**TASK OBJECTIVE:**
Which lines below fall between the one containing "This site poses" and the one containing "Folding the sequences"? Repeat them exactly, counting both of those lines, and add nothing else.

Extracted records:
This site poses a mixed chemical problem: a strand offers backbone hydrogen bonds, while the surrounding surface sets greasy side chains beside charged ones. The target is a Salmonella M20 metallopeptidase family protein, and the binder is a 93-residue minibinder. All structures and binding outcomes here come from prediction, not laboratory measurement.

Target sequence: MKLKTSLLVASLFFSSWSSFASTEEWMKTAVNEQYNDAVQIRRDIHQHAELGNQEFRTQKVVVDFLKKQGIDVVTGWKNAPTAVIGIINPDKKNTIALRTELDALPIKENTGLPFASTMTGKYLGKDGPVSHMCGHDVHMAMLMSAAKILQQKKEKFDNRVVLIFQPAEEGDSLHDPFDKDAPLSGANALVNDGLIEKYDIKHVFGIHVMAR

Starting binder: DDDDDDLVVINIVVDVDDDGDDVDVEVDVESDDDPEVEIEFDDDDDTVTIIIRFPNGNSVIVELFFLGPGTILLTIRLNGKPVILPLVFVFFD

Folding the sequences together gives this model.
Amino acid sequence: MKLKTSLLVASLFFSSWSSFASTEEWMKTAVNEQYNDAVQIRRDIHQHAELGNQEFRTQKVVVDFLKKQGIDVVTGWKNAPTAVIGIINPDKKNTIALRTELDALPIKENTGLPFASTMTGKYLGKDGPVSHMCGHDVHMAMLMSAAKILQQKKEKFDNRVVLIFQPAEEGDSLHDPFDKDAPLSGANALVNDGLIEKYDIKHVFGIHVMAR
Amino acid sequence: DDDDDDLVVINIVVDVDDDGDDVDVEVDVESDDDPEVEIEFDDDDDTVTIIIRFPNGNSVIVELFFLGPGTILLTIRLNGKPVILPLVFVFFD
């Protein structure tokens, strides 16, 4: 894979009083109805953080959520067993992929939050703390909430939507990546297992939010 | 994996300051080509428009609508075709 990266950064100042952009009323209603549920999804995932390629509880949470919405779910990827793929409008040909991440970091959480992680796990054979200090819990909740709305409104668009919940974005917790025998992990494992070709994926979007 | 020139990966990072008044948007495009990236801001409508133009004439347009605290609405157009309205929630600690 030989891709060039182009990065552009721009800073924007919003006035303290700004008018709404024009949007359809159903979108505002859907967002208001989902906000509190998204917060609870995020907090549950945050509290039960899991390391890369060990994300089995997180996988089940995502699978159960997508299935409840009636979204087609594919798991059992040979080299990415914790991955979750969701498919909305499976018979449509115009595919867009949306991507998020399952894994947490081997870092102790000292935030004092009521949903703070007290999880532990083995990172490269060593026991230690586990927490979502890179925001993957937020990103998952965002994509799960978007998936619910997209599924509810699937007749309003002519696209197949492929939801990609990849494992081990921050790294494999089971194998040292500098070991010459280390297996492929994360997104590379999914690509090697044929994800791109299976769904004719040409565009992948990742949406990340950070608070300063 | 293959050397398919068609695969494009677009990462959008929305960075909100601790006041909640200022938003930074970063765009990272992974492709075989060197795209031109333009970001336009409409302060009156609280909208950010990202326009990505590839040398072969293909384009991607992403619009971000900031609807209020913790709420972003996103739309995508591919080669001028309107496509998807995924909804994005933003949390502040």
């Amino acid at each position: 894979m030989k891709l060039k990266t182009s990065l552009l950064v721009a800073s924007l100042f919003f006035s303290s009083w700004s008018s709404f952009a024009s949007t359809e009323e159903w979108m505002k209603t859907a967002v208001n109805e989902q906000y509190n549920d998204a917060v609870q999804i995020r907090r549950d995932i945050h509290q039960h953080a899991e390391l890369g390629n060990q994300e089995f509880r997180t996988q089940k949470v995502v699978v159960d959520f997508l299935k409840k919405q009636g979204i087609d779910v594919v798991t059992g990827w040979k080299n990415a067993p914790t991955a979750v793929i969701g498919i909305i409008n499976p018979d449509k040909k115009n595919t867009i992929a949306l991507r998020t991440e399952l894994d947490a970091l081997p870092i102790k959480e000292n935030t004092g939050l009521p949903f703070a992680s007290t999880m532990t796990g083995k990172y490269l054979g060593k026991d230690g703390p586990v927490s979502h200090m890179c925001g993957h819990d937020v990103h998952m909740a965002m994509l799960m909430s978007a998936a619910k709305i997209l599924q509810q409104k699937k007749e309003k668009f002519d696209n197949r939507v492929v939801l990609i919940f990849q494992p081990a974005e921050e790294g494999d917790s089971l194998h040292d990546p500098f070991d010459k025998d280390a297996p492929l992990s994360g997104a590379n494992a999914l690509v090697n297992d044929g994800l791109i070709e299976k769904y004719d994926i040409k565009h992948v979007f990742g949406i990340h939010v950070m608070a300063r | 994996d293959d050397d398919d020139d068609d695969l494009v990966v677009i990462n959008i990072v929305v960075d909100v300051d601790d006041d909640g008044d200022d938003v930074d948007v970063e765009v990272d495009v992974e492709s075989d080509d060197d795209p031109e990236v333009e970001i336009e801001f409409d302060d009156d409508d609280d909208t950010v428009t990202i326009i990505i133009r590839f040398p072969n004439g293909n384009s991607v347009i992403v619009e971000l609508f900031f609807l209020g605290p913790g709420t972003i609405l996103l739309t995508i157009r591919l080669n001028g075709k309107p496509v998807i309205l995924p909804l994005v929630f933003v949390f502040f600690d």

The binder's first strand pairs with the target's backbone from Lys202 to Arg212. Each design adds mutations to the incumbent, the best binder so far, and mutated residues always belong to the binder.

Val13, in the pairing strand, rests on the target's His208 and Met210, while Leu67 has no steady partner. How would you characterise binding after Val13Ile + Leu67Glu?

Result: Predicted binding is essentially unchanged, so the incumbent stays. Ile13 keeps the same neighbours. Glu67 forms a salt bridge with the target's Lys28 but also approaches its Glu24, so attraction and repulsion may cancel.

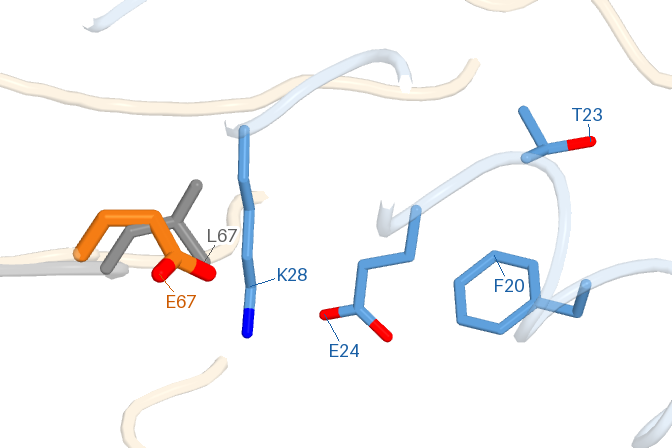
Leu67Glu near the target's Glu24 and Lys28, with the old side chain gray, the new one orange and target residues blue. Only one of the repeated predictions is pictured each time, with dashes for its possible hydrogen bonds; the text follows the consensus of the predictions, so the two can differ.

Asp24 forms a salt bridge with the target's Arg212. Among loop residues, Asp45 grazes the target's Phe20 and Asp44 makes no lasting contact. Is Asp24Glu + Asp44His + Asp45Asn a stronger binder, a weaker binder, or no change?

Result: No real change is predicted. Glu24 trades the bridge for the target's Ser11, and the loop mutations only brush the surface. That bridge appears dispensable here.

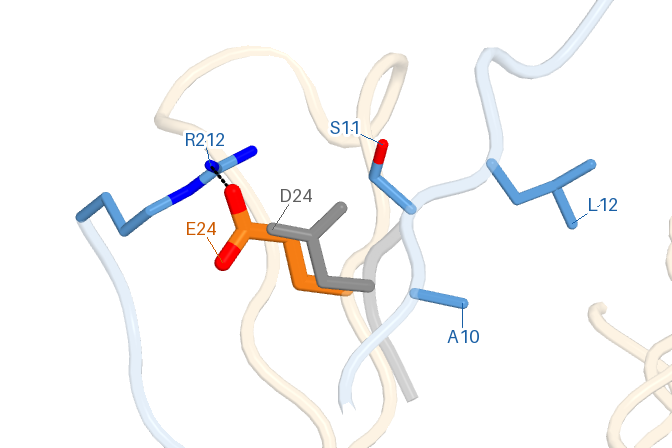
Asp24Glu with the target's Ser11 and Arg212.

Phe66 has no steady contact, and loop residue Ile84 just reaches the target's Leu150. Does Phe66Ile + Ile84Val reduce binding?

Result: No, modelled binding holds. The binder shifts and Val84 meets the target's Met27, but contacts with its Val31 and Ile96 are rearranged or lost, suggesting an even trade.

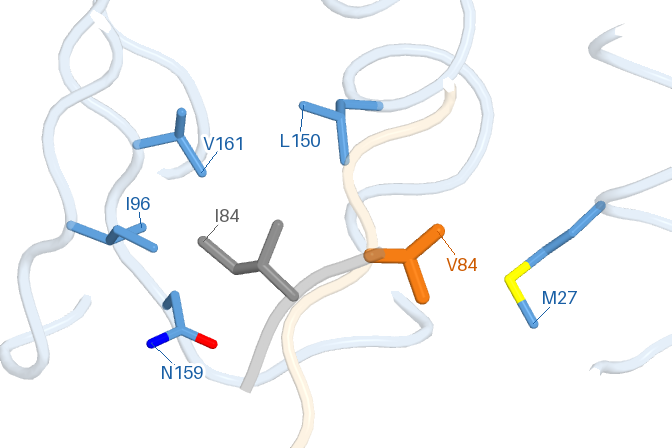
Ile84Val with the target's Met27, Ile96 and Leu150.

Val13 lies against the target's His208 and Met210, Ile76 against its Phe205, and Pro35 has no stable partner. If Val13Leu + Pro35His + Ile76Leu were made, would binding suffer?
==
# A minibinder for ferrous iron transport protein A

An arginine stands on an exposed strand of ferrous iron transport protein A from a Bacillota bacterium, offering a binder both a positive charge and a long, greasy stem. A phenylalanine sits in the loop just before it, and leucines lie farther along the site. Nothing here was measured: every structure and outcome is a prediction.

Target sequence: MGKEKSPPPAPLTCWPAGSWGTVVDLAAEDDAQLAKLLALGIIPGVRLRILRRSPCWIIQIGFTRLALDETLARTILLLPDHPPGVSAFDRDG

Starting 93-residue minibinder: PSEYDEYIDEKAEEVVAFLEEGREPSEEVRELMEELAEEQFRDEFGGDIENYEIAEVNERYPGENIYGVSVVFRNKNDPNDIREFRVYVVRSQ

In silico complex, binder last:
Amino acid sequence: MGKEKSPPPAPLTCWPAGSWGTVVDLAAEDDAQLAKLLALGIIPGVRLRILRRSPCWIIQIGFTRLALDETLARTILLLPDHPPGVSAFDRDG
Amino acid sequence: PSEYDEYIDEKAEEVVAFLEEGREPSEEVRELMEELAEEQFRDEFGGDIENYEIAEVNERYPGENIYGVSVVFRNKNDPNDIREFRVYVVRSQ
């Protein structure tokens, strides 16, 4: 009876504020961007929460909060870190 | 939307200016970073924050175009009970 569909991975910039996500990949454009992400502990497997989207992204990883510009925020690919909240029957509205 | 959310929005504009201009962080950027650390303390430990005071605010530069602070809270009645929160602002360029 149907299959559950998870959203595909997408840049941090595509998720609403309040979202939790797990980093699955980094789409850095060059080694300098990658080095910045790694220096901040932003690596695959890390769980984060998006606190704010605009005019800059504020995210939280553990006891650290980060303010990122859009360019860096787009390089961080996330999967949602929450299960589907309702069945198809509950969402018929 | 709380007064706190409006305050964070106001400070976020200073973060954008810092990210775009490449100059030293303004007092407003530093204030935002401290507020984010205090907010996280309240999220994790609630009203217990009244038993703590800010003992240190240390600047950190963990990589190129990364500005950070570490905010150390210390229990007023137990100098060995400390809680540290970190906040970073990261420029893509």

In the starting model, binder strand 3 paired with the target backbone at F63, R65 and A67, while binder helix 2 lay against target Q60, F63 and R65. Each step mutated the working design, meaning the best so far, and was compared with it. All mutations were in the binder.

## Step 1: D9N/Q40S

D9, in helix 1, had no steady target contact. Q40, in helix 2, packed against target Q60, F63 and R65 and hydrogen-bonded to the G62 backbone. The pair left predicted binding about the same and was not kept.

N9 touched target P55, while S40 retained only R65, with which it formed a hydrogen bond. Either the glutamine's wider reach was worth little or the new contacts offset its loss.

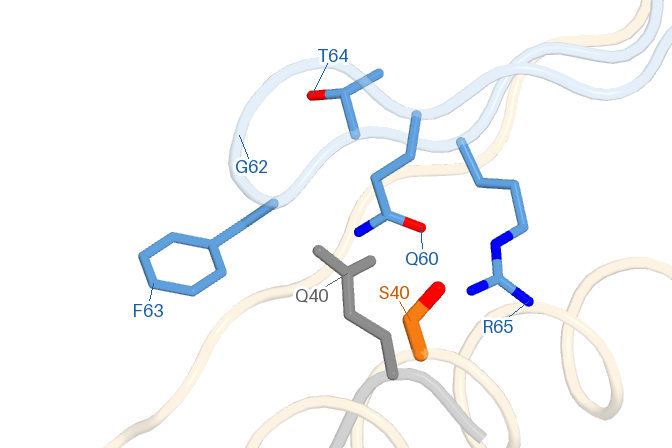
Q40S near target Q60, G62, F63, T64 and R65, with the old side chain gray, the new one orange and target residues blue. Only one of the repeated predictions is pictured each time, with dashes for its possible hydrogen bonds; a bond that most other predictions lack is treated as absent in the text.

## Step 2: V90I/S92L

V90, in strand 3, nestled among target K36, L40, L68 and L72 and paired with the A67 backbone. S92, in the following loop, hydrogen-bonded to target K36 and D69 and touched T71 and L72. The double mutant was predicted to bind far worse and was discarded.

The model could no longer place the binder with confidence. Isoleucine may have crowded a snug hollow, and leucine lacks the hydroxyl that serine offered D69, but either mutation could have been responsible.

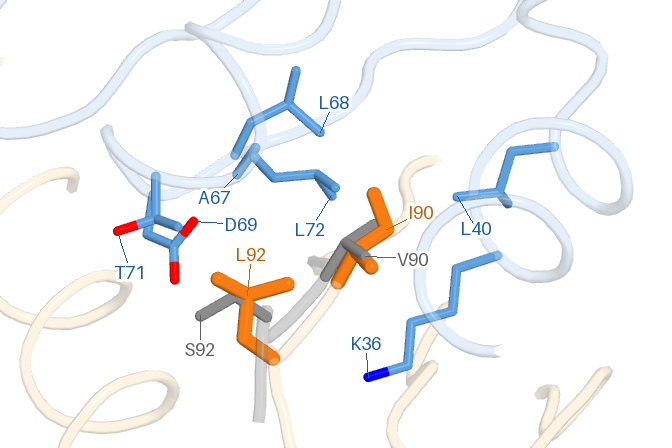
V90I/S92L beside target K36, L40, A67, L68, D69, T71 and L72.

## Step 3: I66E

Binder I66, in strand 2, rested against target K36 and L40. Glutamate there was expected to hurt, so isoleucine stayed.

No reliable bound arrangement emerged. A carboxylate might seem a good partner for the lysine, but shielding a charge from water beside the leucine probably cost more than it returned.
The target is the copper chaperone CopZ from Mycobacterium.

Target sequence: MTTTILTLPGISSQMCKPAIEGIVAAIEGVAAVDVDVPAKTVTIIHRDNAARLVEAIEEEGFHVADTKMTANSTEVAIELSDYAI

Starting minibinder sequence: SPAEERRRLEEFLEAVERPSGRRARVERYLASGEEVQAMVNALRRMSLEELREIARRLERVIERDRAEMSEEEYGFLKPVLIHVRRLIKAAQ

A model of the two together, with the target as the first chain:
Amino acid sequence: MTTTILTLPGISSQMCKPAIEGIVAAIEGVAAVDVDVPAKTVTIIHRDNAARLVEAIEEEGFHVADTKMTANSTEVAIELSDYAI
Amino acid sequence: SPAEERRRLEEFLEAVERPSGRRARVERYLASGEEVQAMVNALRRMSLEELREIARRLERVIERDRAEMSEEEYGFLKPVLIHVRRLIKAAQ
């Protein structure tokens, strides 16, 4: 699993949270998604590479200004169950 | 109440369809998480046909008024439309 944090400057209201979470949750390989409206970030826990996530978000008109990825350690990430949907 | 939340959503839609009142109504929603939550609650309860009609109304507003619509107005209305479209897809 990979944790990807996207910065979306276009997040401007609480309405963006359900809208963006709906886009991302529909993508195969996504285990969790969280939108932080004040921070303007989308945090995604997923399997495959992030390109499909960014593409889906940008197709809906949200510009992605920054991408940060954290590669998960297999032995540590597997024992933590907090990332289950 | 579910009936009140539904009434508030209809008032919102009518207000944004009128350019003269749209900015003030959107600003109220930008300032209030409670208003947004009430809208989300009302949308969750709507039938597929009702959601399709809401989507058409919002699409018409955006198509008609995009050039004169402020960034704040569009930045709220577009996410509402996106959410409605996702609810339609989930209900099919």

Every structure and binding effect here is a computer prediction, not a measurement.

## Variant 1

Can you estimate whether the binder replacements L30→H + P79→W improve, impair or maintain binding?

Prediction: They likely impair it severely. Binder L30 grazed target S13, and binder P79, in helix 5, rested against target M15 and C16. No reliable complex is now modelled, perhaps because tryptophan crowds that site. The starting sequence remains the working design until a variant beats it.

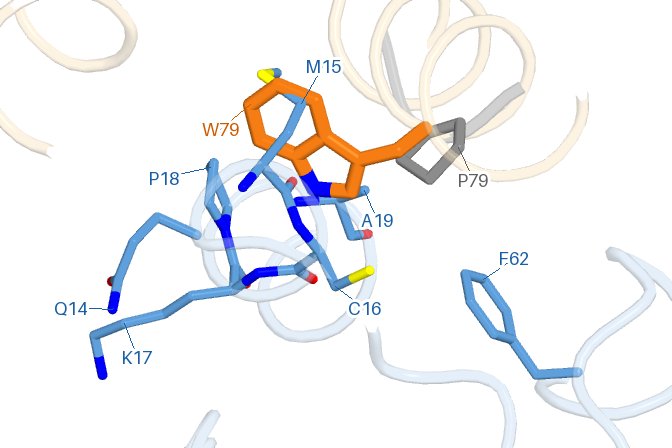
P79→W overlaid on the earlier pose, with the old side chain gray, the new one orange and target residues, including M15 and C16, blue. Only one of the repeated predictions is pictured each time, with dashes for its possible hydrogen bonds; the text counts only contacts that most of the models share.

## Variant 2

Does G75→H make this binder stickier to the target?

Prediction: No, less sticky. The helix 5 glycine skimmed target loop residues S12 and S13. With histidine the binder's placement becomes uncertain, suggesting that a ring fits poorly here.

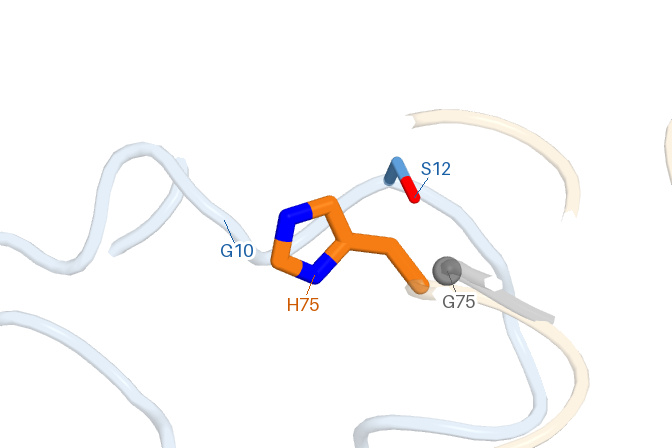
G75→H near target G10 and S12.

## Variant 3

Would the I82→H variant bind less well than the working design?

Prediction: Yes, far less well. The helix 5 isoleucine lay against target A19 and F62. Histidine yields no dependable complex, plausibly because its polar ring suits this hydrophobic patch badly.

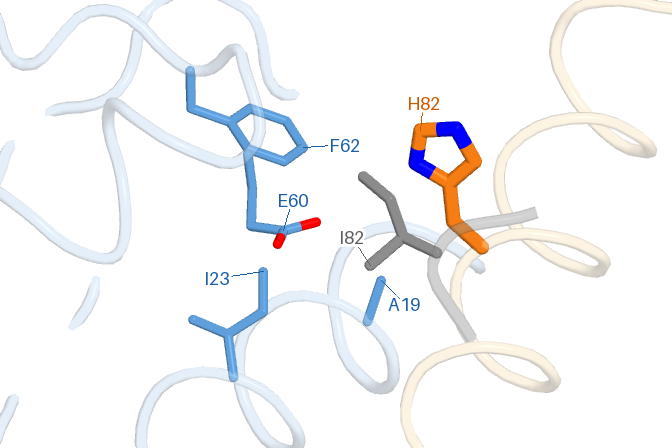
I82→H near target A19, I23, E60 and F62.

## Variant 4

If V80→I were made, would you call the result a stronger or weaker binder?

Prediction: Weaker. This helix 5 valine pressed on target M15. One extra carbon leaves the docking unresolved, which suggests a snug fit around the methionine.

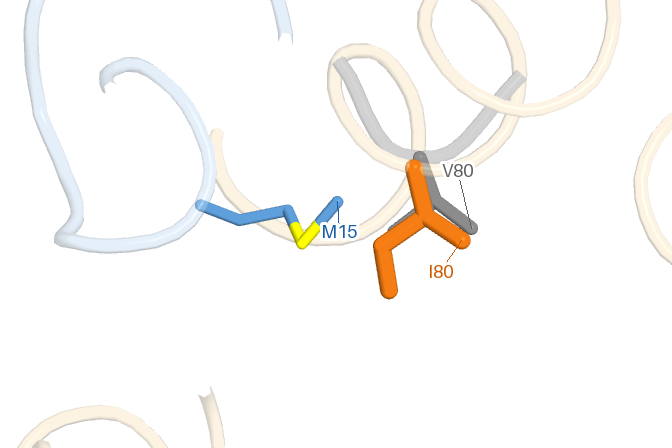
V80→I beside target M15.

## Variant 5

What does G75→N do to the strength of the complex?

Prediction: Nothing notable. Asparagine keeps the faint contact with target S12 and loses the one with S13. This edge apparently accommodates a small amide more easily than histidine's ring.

**SOLUTION TO THIS EXERCISE:**
This site poses a mixed chemical problem: a strand offers backbone hydrogen bonds, while the surrounding surface sets greasy side chains beside charged ones. The target is a Salmonella M20 metallopeptidase family protein, and the binder is a 93-residue minibinder. All structures and binding outcomes here come from prediction, not laboratory measurement.

Target sequence: MKLKTSLLVASLFFSSWSSFASTEEWMKTAVNEQYNDAVQIRRDIHQHAELGNQEFRTQKVVVDFLKKQGIDVVTGWKNAPTAVIGIINPDKKNTIALRTELDALPIKENTGLPFASTMTGKYLGKDGPVSHMCGHDVHMAMLMSAAKILQQKKEKFDNRVVLIFQPAEEGDSLHDPFDKDAPLSGANALVNDGLIEKYDIKHVFGIHVMAR

Starting binder: DDDDDDLVVINIVVDVDDDGDDVDVEVDVESDDDPEVEIEFDDDDDTVTIIIRFPNGNSVIVELFFLGPGTILLTIRLNGKPVILPLVFVFFD

Folding the sequences together gives this model.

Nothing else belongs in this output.